The soy complex proved traded mixed again Thursday night. The prospect of a massive U.S. soybean crop weighed heavily upon bean and meal futures Thursday, whereas soyoil futures joined the vegoil markets in trying to bottom. Overnight talk of capping Russian wheat exports also seemed to support the soy complex, although soyoil prices dipped once again. November soybean futures rebounded 5.75 cents to $10.09/bushel as Friday dawned over Chicago, while October soyoil skidded 0.02 cents to 31.98 cents/pound, and October soymeal gained $2.6 to $353.5/ton.
The Russian talk spurred big wheat gains. The wheat markets rallied in late-Thursday activity, which probably reflected trader worries about weekend events in the Black Sea region. The report, later denied, that Russian officials are considering a cap on wheat exports also boosted prices. December CBOT wheat advanced 6.5 cents to $5.37/bushel early Friday morning, while December KC wheat climbed 7.0 cents to $6.2725/bushel, and December MWE wheat bounced 6.0 to $6.14.
Cash strength is spurring additional CME cattle gains. Packers reportedly paid up for fed cattle Thursday evening. And while that was not unexpected, the fact that they paid significantly higher prices probably caused the resumption of recent gains. October live cattle futures jumped 1.22 cents to 158.27 cents/pound just after dawn Friday, while December futures lifted 0.57 to 159.07. Meanwhile, October feeder futures surged 0.67 cents to 222.67 cents/pound, and January feeders inched up 0.07 to 215.30.

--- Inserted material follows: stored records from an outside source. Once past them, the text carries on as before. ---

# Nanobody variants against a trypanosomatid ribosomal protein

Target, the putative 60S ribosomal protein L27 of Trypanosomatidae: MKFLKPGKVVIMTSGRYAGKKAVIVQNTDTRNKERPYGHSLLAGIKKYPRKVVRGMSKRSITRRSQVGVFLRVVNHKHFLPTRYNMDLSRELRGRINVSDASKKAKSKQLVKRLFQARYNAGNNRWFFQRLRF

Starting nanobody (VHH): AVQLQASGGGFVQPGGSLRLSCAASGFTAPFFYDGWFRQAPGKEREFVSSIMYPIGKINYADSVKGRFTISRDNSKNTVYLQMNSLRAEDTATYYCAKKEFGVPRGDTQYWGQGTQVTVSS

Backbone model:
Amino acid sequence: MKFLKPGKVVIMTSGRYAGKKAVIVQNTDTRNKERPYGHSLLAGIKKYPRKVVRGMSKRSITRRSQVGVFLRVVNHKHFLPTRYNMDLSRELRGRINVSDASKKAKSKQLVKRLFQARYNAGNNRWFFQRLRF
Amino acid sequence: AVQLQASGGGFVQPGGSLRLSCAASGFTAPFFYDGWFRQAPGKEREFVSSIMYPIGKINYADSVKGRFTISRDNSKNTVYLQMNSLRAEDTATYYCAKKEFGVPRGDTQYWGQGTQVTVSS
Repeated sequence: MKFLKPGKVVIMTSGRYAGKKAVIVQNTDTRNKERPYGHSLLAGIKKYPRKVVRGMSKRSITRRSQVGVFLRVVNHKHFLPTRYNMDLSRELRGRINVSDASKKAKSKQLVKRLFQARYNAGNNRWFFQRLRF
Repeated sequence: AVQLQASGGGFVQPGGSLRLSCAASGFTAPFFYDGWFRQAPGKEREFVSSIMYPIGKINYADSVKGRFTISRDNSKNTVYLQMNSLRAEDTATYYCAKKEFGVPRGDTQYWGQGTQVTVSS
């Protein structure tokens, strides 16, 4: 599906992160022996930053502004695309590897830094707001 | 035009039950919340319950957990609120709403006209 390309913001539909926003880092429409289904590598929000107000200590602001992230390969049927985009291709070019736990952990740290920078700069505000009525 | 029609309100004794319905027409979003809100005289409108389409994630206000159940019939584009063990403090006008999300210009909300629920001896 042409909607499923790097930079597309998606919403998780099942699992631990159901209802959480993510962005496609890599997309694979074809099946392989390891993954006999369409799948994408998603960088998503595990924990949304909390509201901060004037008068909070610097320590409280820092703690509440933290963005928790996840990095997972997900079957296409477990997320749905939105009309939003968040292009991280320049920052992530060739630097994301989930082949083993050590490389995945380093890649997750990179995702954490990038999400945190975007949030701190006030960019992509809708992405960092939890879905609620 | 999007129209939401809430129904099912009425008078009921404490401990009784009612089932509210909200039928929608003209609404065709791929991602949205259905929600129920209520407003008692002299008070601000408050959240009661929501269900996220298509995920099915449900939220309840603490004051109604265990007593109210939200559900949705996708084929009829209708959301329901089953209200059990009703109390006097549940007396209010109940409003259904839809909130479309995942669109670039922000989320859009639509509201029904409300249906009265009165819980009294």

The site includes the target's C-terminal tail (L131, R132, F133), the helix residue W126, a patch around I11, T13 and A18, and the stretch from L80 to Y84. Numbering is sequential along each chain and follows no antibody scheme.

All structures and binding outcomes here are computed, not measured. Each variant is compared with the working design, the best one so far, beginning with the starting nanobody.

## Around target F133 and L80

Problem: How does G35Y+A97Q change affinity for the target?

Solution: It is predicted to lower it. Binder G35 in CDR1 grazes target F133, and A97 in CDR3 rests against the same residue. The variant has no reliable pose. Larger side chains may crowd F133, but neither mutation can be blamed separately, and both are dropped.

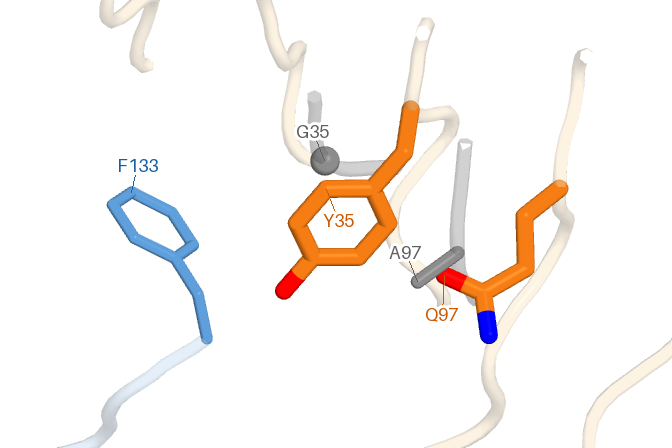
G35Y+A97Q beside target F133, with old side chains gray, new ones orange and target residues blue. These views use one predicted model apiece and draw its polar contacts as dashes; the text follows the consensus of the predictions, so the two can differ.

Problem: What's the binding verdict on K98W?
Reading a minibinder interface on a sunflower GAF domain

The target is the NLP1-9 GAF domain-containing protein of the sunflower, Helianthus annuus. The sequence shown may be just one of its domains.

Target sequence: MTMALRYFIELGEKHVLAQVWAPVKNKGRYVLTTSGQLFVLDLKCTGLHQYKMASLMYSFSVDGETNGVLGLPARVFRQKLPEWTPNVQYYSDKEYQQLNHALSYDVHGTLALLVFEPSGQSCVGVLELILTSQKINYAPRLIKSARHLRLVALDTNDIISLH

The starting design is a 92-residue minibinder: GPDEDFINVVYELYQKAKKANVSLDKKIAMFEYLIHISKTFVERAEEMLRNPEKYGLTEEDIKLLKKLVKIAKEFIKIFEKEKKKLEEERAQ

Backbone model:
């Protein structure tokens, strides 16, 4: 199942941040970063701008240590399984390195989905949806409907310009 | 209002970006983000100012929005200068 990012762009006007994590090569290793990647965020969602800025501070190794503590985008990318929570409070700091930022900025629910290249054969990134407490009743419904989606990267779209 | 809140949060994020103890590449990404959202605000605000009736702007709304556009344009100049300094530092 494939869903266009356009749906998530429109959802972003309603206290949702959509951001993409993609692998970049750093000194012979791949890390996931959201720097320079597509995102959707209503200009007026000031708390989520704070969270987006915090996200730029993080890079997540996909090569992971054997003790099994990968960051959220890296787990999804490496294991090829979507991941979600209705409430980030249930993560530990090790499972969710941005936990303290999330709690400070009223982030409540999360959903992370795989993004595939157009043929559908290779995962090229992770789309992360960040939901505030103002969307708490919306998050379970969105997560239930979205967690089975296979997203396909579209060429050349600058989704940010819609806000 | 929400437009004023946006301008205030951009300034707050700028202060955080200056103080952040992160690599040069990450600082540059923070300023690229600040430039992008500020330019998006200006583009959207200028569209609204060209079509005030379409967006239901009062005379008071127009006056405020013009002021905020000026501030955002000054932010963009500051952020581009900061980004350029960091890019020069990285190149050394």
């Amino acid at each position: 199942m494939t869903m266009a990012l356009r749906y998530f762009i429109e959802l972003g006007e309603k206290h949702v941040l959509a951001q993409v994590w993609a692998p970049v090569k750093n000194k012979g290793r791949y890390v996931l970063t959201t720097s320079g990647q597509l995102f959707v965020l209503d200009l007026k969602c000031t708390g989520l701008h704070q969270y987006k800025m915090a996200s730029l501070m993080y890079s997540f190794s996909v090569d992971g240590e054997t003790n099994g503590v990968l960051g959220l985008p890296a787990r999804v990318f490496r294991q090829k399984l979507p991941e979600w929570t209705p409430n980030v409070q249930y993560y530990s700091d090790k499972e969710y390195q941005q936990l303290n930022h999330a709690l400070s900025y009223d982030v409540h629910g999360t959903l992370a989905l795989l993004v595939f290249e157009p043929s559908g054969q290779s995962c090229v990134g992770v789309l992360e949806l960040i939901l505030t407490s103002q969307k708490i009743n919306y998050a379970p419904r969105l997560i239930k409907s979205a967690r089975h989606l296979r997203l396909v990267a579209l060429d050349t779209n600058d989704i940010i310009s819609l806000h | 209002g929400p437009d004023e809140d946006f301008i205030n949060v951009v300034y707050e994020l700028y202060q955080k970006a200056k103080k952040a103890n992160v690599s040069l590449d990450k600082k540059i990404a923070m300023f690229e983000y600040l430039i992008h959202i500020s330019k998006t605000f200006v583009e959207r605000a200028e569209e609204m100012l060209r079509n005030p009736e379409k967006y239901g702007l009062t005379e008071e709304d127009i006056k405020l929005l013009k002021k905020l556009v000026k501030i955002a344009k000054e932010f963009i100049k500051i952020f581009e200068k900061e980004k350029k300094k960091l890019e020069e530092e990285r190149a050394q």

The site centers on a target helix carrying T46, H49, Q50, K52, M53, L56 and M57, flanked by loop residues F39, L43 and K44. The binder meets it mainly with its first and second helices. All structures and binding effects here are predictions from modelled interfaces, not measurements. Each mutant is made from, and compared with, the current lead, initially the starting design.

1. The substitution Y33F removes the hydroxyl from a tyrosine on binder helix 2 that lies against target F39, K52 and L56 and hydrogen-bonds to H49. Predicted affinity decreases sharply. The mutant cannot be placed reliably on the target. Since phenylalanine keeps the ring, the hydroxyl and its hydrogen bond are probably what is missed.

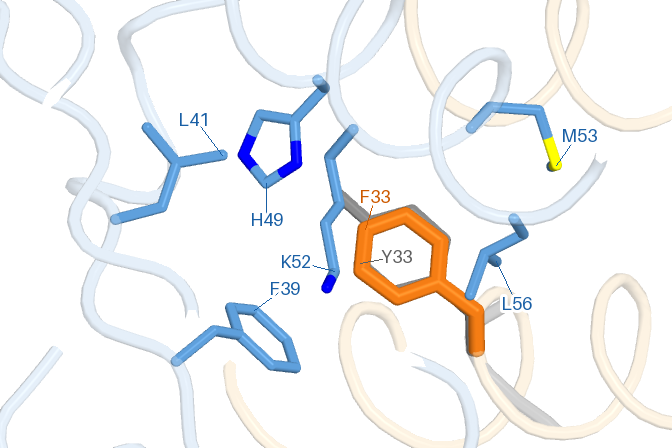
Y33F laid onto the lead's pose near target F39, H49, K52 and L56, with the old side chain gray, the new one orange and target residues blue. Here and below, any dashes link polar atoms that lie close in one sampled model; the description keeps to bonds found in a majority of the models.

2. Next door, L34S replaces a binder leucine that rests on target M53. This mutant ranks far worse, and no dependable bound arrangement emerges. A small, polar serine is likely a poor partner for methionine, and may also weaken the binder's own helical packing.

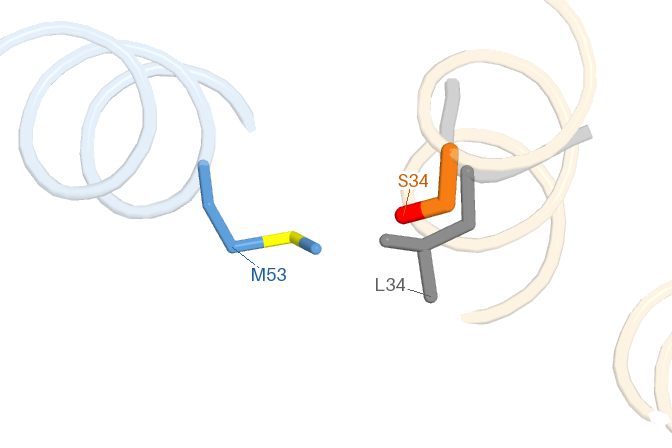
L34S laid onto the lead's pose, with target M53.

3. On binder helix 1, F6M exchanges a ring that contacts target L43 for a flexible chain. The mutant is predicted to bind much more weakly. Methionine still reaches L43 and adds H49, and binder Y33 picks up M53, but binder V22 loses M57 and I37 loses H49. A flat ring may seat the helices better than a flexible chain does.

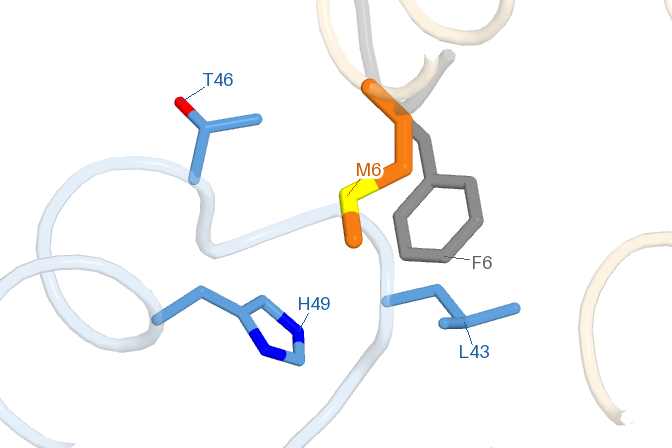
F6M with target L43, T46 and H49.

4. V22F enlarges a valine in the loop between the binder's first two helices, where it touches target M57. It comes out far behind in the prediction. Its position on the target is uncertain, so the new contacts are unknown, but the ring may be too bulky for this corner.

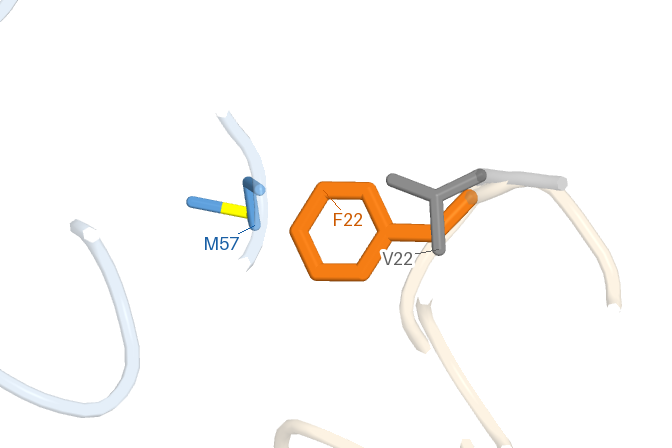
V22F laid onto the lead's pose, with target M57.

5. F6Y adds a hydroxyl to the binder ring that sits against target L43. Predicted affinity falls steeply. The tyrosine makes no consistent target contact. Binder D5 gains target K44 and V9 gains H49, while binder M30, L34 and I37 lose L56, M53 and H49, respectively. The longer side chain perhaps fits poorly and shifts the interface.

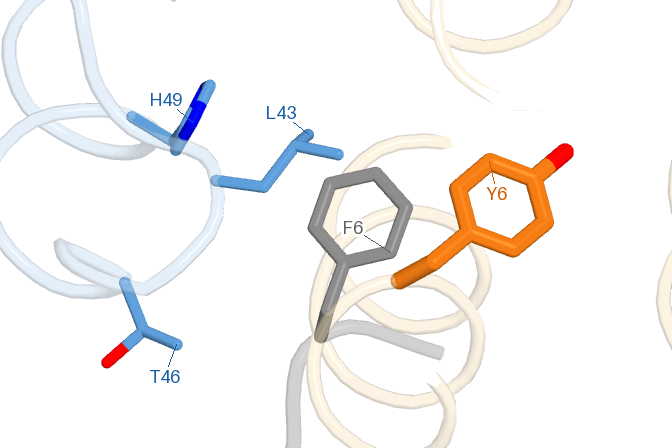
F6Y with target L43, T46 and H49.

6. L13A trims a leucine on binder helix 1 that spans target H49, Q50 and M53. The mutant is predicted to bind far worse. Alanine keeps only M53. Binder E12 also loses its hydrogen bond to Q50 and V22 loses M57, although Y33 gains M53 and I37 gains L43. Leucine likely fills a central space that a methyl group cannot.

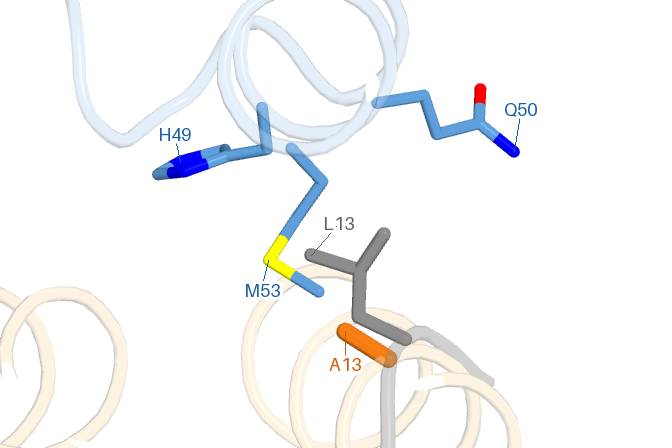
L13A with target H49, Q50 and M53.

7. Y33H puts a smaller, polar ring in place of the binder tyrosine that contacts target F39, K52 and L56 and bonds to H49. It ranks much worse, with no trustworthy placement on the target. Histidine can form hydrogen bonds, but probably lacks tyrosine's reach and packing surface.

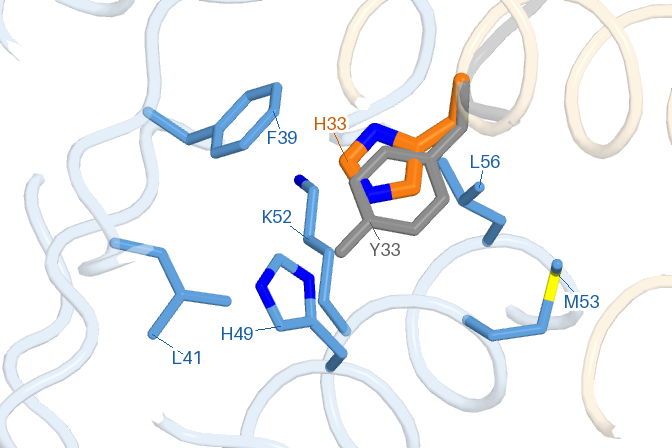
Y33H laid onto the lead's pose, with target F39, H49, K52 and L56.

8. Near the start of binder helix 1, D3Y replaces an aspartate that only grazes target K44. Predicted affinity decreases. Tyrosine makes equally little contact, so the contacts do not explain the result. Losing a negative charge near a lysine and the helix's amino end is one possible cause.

Cash and wholesale gains are encouraging hog market bulls as well. Thursday afternoon reports confirmed talk of ongoing cash and pork market gains, which in turn powered fresh advances in Chicago prices. Big supply reductions are also playing a role in the rally. October hogs soared 1.47 cents to 104.12 cents/pound Thursday night, while December leapt 1.30 to 93.75.
Cotton futures are following through on Thursday decline. The cotton market is dealing with generally bearish fundamentals, which is also one reason they seemed to suffer a technical failure at moving average resistance this week. Indeed, last night's losses looked like a resumption of technically inspired selling. December cotton futures fell 0.76 cents to 64.69 cents/pound shortly after sunrise Friday, while March futures dropped 0.58 cents to 64.52.